**Work required**: All lines of the entries with "complex" in them must be listed.

**Supplied data**:
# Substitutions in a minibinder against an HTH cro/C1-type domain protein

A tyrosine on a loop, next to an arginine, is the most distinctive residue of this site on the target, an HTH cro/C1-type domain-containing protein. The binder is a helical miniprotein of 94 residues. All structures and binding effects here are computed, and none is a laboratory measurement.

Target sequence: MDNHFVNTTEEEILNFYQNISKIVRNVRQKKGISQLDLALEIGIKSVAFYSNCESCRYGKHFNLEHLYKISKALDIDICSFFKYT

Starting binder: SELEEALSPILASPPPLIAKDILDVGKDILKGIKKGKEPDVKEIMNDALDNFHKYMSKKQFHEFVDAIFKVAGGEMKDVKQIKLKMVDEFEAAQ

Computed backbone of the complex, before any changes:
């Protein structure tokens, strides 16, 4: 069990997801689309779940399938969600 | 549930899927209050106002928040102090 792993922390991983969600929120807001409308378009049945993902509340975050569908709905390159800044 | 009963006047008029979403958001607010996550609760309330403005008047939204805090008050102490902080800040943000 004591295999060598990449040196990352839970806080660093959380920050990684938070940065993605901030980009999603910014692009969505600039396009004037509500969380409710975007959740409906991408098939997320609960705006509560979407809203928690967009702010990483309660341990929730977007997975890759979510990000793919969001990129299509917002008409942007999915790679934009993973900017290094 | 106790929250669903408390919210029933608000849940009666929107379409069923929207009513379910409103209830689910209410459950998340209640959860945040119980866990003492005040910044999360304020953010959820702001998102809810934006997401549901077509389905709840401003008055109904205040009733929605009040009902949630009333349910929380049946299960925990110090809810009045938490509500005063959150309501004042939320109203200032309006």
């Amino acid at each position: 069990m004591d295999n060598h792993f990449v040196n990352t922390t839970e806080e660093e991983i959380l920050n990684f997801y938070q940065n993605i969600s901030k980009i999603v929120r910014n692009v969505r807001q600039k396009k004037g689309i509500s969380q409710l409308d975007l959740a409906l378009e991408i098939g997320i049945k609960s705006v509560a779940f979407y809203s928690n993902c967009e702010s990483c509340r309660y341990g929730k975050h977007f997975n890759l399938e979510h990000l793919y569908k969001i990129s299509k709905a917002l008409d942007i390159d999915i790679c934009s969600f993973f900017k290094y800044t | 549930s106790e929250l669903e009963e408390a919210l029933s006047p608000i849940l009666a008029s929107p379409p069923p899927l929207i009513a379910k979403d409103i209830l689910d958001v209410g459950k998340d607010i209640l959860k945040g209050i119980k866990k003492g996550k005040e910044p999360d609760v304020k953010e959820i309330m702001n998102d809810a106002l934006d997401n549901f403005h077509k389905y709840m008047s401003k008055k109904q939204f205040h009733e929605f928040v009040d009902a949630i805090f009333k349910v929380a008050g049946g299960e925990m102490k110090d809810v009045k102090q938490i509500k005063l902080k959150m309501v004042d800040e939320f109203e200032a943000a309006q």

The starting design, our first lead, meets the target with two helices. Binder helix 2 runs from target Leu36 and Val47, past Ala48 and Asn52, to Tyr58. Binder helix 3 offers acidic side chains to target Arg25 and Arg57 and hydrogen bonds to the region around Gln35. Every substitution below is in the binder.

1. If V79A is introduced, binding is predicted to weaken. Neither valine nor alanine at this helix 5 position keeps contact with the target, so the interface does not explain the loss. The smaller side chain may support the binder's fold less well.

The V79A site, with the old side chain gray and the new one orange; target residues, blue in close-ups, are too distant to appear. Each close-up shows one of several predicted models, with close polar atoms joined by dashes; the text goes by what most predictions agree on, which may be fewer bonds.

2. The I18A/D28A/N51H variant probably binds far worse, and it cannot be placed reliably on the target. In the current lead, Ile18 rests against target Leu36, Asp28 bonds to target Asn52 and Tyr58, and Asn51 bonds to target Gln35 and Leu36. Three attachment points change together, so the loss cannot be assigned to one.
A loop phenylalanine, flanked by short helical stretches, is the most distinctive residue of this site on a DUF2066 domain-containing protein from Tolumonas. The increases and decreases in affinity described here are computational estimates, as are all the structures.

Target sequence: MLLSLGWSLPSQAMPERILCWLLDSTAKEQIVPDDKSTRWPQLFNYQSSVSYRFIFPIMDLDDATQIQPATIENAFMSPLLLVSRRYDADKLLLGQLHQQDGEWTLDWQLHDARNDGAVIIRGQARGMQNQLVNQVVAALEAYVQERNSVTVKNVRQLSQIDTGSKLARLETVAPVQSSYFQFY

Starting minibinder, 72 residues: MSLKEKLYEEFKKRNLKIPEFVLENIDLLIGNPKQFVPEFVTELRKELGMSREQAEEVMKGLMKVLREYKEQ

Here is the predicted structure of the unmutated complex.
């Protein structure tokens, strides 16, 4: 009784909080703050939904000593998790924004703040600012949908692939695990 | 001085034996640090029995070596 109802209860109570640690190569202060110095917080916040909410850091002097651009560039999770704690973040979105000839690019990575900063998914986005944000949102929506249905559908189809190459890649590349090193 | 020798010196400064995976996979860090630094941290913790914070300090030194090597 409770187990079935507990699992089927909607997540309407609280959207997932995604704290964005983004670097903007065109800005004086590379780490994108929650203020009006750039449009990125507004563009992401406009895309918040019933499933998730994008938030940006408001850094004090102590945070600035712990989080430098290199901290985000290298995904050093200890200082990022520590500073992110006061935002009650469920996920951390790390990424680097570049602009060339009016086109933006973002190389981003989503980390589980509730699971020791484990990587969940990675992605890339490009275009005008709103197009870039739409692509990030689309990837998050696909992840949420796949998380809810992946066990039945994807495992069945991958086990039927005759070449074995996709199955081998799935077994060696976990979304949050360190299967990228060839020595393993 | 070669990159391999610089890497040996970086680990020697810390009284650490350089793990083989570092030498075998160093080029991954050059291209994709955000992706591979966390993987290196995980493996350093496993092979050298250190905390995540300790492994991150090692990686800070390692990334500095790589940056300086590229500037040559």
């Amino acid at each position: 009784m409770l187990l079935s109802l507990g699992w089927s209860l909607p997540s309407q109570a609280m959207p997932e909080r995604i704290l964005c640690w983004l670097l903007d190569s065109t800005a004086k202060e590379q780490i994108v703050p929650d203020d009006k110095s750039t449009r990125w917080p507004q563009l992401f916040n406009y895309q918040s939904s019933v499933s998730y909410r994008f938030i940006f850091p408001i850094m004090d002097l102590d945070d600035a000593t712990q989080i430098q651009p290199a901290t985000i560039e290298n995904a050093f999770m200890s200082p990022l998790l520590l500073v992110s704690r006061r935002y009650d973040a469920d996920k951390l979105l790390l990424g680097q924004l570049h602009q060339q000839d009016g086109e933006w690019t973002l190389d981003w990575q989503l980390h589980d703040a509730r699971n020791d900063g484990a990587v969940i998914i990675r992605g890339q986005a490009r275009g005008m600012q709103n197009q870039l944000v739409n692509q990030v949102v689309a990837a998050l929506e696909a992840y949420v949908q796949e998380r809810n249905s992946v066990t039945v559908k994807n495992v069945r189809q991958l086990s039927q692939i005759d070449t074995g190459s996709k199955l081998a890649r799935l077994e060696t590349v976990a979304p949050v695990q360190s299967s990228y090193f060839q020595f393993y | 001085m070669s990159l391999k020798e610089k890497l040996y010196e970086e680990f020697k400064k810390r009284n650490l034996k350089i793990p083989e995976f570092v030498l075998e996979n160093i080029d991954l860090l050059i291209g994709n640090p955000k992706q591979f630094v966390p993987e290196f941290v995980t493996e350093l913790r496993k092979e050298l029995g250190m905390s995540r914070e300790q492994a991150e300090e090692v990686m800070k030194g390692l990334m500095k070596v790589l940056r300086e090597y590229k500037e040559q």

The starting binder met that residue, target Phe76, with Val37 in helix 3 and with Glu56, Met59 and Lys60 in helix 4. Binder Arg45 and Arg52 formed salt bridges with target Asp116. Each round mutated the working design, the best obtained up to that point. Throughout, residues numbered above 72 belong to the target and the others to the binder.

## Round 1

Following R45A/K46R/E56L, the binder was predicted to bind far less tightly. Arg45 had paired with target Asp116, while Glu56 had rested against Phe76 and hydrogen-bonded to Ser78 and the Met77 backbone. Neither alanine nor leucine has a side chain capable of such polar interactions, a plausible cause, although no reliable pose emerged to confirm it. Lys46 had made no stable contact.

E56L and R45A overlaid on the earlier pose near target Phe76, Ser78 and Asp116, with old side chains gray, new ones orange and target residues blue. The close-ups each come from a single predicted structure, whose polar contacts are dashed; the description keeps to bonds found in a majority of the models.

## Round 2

**Response below**:
Computed backbone of the complex, before any changes:
Here is the predicted structure of the unmutated complex.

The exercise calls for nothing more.